In a recent paper we explain the intricate, and positive, link between consumers and competition policy. Drawing on the McKinsey country studies of the 1990s, we demonstrate that consumer-oriented policies, and the productivity-enhancing effects they have through stimulating competition and innovation, are among the most important indicators of a country's economic wealth and long-term prosperity.
Slower pace of change
Indeed, research has shown that over time, a political and regulatory focus on consumers, rather than producers, appears to be the key determinant of a country's economic success, and accounts for much of the difference in wealth and prosperity as measured by gross domestic product (GDP) per capita between developed parts of the world, such as Europe, Japan, and the United States.
In addition to benefiting consumers, strong competition policy also favors new market entrants, innovative young companies, and entrepreneurs by facilitating market openings and commercial opportunities for nonincumbent economic actors. The importance of this creative destruction—of movement in the markets—cannot be overestimated, particularly in Europe, which has a poor track record of creating new, fast-growing companies able to challenge the power of the vested industry.

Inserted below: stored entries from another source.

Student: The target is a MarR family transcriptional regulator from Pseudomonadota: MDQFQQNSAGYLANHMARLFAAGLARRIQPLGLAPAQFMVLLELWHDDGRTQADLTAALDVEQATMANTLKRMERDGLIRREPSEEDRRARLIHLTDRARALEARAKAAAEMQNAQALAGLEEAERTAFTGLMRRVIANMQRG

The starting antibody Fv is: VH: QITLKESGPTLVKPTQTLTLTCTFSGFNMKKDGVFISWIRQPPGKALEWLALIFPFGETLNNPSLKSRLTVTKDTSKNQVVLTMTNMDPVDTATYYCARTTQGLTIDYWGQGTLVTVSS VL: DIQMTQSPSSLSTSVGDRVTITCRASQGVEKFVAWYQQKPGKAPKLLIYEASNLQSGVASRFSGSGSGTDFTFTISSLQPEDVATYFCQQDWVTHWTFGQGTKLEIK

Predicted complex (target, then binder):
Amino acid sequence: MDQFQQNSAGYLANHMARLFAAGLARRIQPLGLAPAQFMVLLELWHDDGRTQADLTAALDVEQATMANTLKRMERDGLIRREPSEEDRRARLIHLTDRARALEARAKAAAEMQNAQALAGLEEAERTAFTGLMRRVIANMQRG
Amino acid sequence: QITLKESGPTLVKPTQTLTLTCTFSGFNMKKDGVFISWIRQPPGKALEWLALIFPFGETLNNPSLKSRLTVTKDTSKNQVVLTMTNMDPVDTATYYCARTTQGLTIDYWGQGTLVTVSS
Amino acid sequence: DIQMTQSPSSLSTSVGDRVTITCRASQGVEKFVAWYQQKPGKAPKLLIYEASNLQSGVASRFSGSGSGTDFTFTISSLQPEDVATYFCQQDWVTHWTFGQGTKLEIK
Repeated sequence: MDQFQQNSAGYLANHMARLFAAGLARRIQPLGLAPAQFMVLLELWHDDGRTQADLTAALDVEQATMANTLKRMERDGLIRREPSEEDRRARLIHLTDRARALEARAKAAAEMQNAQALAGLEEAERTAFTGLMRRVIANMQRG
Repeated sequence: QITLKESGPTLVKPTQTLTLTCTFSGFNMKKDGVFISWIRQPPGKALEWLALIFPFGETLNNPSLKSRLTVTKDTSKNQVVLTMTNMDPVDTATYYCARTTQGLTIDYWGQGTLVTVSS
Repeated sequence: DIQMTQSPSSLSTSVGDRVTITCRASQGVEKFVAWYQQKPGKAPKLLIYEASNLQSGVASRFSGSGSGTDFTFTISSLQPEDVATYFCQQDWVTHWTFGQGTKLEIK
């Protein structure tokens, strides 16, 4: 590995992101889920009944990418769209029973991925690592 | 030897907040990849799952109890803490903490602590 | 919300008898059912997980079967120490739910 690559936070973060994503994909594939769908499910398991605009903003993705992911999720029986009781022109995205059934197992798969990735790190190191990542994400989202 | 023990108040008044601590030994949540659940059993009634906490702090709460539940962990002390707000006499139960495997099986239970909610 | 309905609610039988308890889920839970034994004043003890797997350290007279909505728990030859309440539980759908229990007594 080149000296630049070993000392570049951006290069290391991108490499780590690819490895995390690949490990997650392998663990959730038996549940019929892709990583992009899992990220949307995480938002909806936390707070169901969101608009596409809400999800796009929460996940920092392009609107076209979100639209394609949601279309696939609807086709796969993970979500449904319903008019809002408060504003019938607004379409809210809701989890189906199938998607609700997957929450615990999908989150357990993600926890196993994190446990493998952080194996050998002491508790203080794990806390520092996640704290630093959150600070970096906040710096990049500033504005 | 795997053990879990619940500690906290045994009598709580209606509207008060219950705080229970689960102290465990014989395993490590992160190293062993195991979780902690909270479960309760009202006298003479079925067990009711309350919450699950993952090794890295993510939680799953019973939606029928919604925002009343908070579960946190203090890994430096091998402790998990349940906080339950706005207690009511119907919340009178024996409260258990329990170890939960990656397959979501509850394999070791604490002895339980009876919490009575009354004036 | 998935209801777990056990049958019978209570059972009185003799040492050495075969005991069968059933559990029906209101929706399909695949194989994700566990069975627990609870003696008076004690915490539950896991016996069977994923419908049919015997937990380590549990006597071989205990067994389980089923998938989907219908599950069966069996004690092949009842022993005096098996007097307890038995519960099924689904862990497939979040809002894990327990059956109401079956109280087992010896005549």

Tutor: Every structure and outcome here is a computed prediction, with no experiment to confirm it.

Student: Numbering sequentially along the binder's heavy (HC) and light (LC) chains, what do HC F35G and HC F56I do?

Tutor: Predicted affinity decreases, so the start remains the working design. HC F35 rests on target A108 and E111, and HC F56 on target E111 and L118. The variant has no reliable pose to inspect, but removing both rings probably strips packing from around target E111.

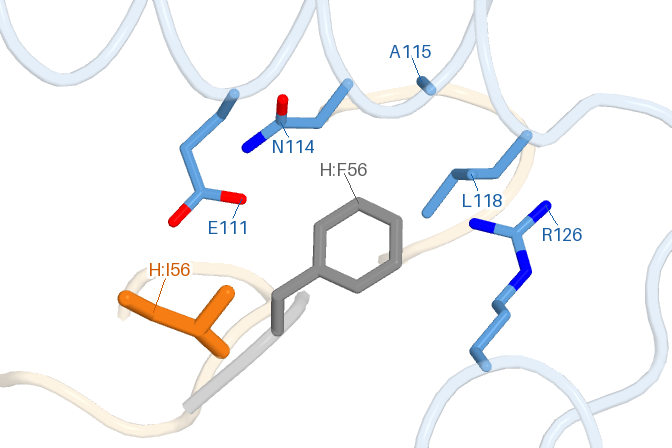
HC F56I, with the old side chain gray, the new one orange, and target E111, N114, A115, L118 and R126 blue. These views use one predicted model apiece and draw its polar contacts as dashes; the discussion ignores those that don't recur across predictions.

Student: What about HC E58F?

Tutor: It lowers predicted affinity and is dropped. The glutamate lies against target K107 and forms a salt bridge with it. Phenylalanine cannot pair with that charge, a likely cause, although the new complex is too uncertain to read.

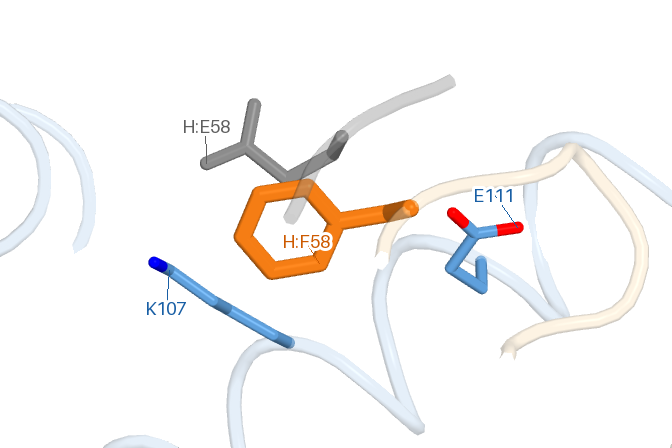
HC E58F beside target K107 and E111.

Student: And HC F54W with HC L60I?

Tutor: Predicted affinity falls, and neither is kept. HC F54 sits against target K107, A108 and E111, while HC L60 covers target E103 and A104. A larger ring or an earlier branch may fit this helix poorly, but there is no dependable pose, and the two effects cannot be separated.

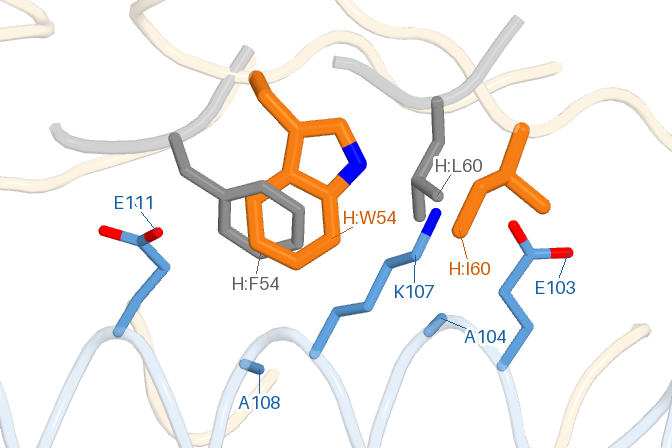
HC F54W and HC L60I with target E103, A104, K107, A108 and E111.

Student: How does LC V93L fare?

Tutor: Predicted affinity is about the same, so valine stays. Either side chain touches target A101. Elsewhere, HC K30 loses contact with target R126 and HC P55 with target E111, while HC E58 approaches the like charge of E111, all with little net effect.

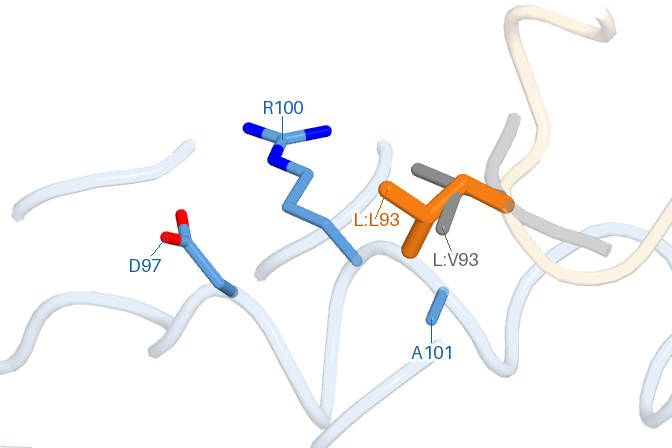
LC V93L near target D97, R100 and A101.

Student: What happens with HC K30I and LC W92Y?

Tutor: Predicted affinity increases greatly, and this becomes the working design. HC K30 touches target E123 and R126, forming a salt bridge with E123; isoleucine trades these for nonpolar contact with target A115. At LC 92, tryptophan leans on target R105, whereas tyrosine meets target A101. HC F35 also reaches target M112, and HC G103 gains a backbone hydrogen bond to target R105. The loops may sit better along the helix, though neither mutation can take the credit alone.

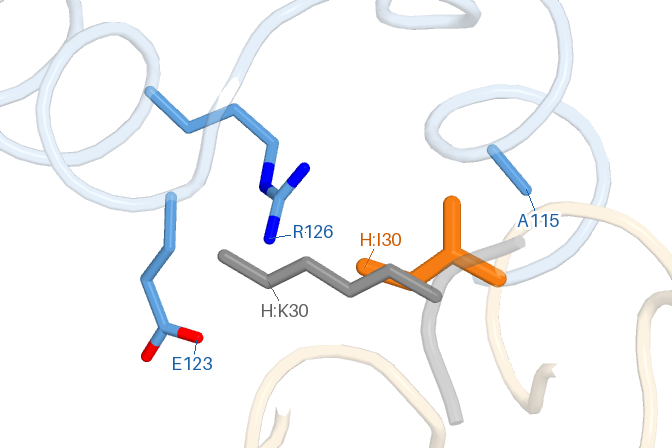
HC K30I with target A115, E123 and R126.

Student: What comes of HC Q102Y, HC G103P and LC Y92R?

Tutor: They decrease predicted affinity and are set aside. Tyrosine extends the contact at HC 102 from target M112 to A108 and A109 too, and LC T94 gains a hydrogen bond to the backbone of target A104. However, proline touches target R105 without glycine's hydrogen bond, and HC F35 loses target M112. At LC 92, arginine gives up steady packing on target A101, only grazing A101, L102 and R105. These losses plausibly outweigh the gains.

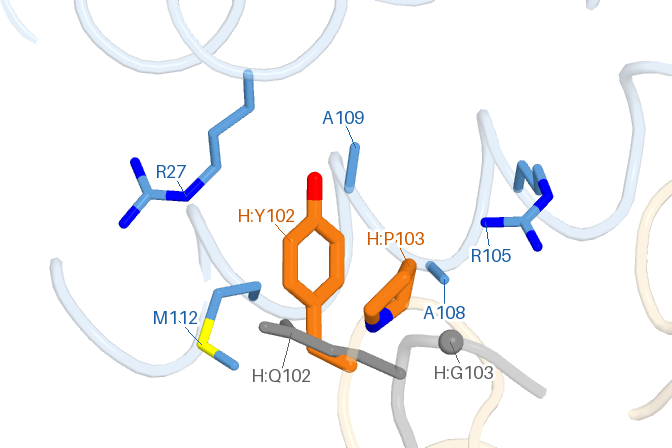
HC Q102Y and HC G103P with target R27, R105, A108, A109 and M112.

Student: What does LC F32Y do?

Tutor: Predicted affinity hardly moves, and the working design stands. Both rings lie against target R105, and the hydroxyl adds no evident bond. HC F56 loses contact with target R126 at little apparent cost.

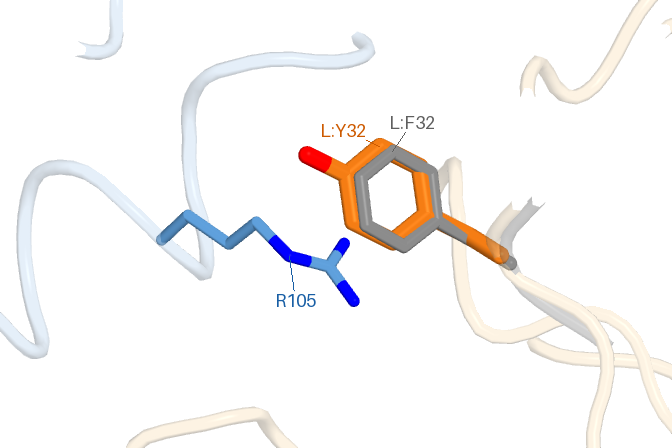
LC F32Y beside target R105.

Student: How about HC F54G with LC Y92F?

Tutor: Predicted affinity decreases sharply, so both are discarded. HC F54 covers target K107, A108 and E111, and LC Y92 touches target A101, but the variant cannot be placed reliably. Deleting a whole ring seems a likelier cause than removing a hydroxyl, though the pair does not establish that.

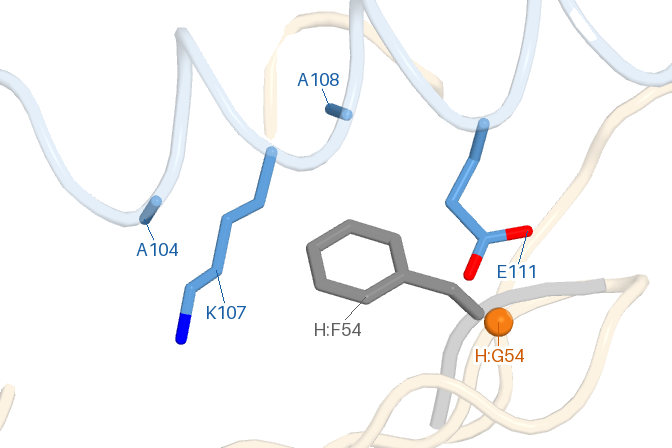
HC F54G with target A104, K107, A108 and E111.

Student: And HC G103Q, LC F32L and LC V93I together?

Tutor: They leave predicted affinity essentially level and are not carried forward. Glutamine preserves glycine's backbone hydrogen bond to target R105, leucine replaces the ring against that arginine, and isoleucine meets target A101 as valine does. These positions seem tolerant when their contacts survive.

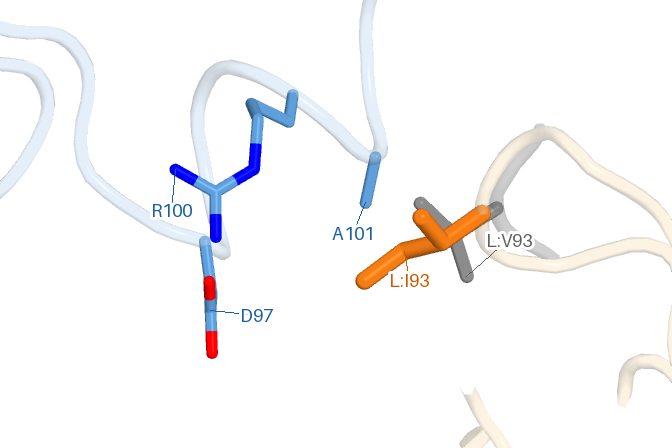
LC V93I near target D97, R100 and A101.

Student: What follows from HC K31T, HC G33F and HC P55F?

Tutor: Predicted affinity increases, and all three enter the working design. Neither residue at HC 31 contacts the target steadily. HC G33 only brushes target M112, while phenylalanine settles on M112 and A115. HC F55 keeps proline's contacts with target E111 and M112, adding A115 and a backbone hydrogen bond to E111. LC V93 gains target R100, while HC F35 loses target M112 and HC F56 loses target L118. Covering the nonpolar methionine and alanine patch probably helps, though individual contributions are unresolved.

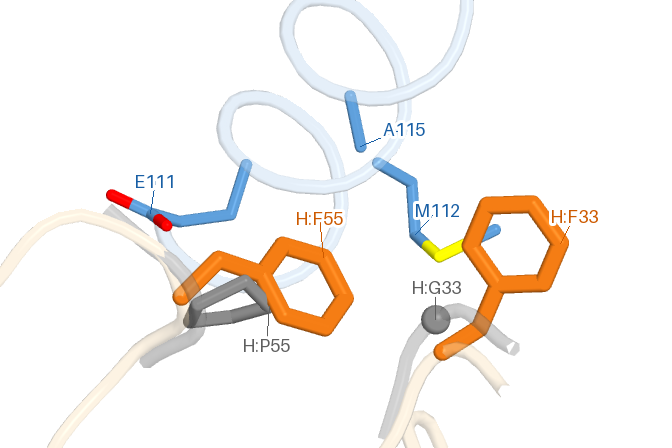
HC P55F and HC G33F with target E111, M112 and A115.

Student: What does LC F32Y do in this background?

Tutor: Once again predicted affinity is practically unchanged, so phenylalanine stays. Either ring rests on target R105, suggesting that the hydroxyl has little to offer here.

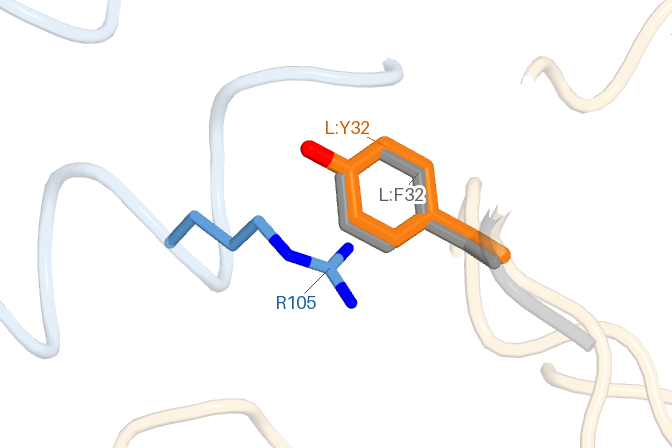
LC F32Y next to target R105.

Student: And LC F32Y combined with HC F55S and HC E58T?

Not surprisingly, Europe's largest 25 companies all were founded before 1960, while in the United States eight of the 25 largest companies didn't exist then. And in general, European companies grow at a snail's pace compared with their peers across the Atlantic. Whereas on the Continent the average business employs five people, in the U.S. that number stands at 19.
Going back to the importance of consumers, it is their ability to vote with their feet and to make choices regarding their consumption that forces companies to stay on the ball, to pay attention to market trends, and to deliver top performance. That is why a focus on producers rather than consumers makes absolutely no sense—not politically because there are more consumers, i.e., voters, than producers, and not economically, because companies shielded from competition deliver consistently worse products and services. This applies across all industries.
Economic evidence demonstrates that intense competition forces firms to increase productivity in order to generate profits and stay in business. The gains in productivity come both from increasing the value to the consumer of the goods and services produced and from decreasing the resources needed to produce the goods and services, thereby lowering their prices.
In an age of limited natural resources, and given Europe's rapidly ageing and even declining population, productivity will be vital to meeting the challenges of the future. But there is little incentive to increase productivity and innovation in companies and sectors that are shielded from competition. That is why business as usual is not an option.
Europe in general, and its consumers in particular, can no longer afford to subsidize under-performing, overcharging companies, let alone entire sectors that are so critical to long-term economic performance. And it is quite an irony that so often those who are most critical of the market will be the first to protect and give an easy ride to so many companies. For sure, the old boys' network is still alive and well in Europe, but reality has set in, thanks largely to the leadership from Brussels, which has delivered a much-needed wake-up call and shift in policy.
Europe doesn't need more monopolies, economic patriotism, or protection of economic incumbents; it needs a healthy dose of competition, empowered consumers, and a level playing field for new market entrants, entrepreneurs, and innovators. That's the only way to deliver on the growth and jobs agenda, and it's the politically smart response to Europe's consumers, who have too often been forced to pay excessive prices to protected providers.